No livro que estou escrevendo, chamado "Reino de Ilusão", um dos temas centrais do texto é justamente esta tensão pela confiança nas relações humanas. Quem fala e quer a Verdade? O que é a Verdade? Quem busca e luta pela Verdade? Reino de Ilusão ou reino dos enganos, é a narrativa de um conflito entre quem pode confiar em quem. Mas há em quem confiar, há quem busca a verdade.
A narrativa subsiste na seguinte ideia: No princípio Deus criou o homem com total harmonia com a natureza, porém o pecado quebrou esta unidade do homem consigo mesmo, com a natureza, com o próximo e com Deus.
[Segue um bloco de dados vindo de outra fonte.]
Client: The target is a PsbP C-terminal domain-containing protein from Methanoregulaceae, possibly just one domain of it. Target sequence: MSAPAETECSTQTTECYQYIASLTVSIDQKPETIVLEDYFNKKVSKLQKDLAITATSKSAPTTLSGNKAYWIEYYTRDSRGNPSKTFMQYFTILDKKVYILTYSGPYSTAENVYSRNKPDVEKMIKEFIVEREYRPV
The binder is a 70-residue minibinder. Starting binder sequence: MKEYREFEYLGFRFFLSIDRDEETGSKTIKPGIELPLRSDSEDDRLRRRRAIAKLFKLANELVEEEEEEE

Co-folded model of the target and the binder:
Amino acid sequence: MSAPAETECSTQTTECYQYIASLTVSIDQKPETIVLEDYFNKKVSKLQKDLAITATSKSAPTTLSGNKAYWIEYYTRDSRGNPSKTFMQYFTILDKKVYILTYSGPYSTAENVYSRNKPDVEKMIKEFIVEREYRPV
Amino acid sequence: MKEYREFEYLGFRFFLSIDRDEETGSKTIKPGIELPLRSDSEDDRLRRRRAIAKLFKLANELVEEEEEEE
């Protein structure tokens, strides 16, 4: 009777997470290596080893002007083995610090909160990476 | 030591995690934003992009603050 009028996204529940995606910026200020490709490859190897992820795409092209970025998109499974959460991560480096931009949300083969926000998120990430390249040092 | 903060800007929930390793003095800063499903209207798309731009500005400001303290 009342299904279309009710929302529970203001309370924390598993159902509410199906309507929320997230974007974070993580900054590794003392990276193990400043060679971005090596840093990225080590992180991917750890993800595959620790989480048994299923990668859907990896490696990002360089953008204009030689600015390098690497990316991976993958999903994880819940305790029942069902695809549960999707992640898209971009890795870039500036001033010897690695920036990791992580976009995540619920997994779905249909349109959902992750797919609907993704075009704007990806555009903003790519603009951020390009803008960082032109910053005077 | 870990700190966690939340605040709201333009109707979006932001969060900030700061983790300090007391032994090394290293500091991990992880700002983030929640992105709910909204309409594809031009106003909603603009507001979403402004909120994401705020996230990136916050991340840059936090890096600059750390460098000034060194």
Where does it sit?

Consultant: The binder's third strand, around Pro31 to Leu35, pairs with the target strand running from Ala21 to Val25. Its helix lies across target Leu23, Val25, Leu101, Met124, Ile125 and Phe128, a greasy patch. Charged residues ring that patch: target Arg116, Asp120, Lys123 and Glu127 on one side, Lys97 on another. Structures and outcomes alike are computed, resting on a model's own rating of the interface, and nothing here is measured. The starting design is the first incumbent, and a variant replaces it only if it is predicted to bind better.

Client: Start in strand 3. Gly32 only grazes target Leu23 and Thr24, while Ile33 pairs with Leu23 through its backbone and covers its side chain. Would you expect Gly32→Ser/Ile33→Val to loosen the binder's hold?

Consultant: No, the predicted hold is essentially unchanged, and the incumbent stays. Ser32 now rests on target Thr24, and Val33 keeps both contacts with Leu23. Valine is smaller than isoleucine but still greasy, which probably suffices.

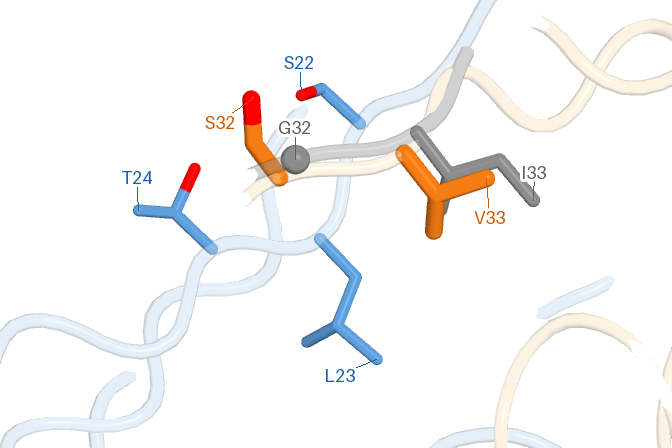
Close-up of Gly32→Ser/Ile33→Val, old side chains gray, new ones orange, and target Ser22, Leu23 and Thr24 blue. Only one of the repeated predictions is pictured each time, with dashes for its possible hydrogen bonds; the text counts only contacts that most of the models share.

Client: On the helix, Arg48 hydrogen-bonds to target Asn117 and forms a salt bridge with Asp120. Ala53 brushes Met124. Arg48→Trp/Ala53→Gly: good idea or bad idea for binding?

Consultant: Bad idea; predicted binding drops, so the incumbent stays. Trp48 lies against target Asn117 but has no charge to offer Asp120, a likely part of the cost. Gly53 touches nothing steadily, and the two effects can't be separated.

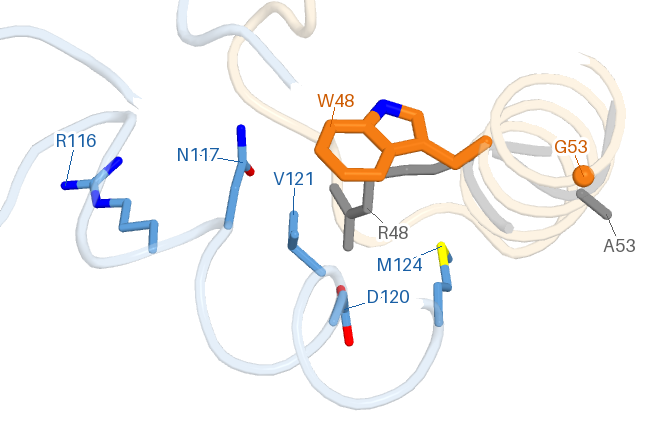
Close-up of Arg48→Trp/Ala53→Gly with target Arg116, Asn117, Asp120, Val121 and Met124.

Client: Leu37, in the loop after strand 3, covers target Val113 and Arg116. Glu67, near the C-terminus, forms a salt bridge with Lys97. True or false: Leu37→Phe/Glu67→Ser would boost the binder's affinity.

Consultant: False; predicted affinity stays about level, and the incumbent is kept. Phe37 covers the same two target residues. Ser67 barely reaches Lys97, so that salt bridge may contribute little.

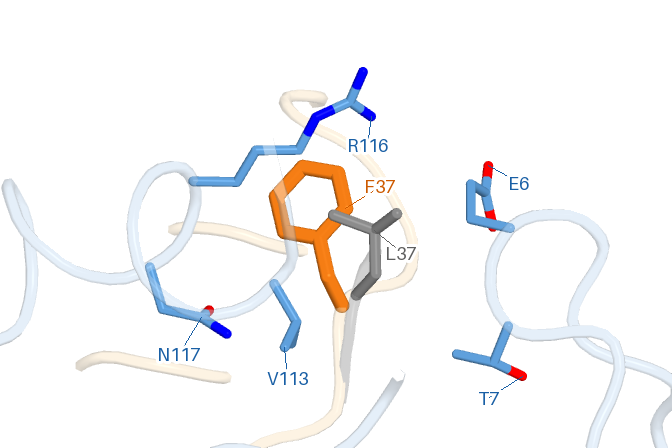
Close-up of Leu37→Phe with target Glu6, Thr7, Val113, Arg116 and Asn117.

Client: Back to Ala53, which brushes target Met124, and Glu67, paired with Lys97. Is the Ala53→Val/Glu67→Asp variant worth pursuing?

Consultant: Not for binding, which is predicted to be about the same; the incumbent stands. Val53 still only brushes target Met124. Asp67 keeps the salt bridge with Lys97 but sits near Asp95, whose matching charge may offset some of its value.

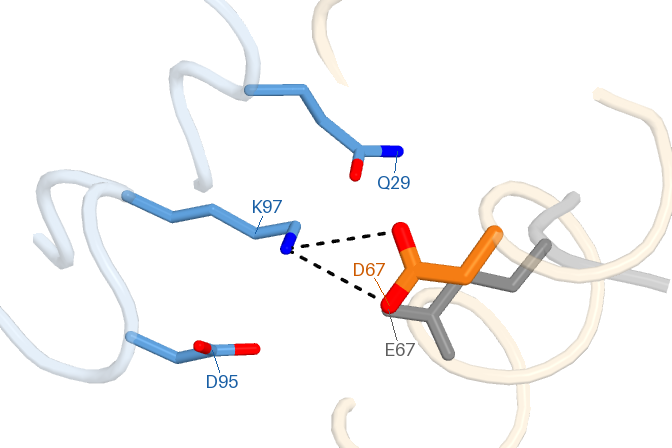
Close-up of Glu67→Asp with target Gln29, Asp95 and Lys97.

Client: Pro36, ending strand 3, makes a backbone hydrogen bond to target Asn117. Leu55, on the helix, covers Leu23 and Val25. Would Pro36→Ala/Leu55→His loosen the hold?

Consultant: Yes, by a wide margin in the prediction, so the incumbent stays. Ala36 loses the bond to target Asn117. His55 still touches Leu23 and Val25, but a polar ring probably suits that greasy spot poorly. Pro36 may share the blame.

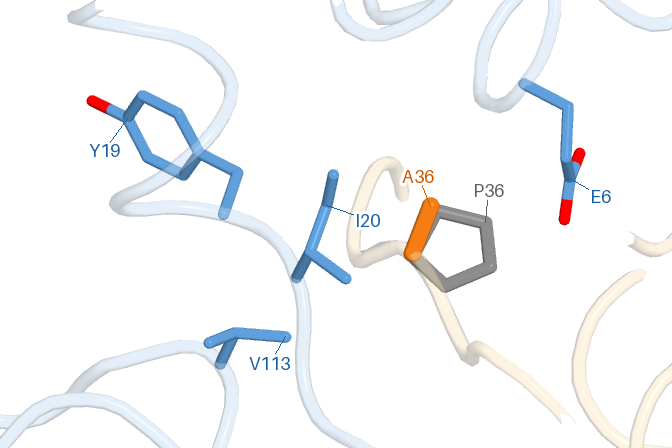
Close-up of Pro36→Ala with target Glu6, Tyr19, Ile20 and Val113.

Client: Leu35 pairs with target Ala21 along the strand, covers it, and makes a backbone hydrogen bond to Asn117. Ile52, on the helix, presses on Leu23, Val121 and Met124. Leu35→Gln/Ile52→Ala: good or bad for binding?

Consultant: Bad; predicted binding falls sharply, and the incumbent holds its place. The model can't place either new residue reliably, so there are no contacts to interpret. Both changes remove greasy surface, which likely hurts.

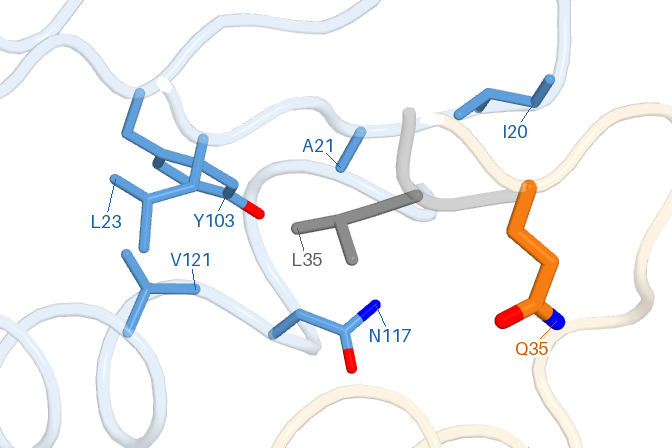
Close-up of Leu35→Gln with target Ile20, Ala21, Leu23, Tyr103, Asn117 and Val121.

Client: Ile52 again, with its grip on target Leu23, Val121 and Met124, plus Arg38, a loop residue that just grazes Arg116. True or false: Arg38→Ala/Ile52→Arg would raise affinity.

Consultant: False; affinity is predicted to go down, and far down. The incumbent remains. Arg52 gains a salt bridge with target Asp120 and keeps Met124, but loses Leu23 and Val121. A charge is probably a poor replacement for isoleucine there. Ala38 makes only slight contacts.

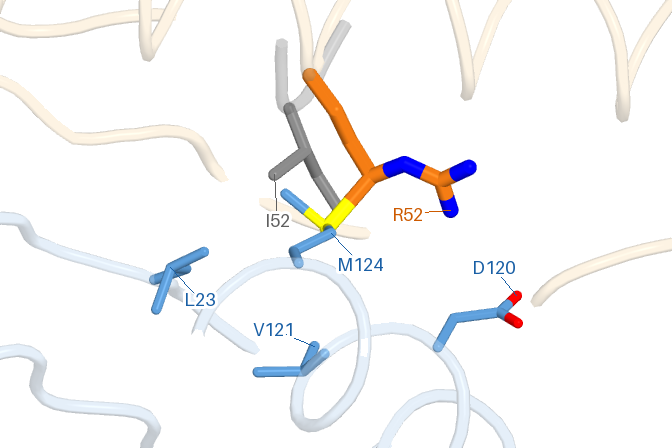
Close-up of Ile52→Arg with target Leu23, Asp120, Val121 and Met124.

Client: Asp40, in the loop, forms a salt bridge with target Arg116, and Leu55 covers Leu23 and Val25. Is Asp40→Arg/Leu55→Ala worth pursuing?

O resultado disto é que o homem só consegue realizar aos pedaços a busca pela Verdade e por esta Harmonia. Então, necessitando de homens e sábios que de maneira mais sobrenatural se relacione com estas Harmonias, também chamadas de "Cosmos", Deus chama de tempos em tempos homens vocacionados a viver de maneira mais íntima esta unidade, estes são chamados de Guardiões da Criação ou Guerreiros Cósmicos.
Os Guardiões possuem o dever de proteger a Criação Divina contra os Poderes do Engano, ou Forças da Ilusão, que são no final de contas, a grande força do adversário da Criação e de Deus, e que busca destruir o homem, muitas vezes usando o próprio homem, e mesmo a criação. Tudo torna-se confuso, tenebroso, mas há uma luz; a inocência de crianças de um país distante da Ásia, chamados a serem os novos guardiões cósmicos, eles lutarão contra as forças do engano. Para esta tarefa eles receberão cada um segundo o seu contexto as armas dadas por Deus destinadas somente aos vocacionados e que possuem o poder de harmonizar os corações destes jovens com a natureza, com Deus, e com uns aos outros.
Uma das crianças deverá dominar a mais poderosa de todas as armas, e que pertencerá aquele que será o chefe dos Guardiões Cósmicos.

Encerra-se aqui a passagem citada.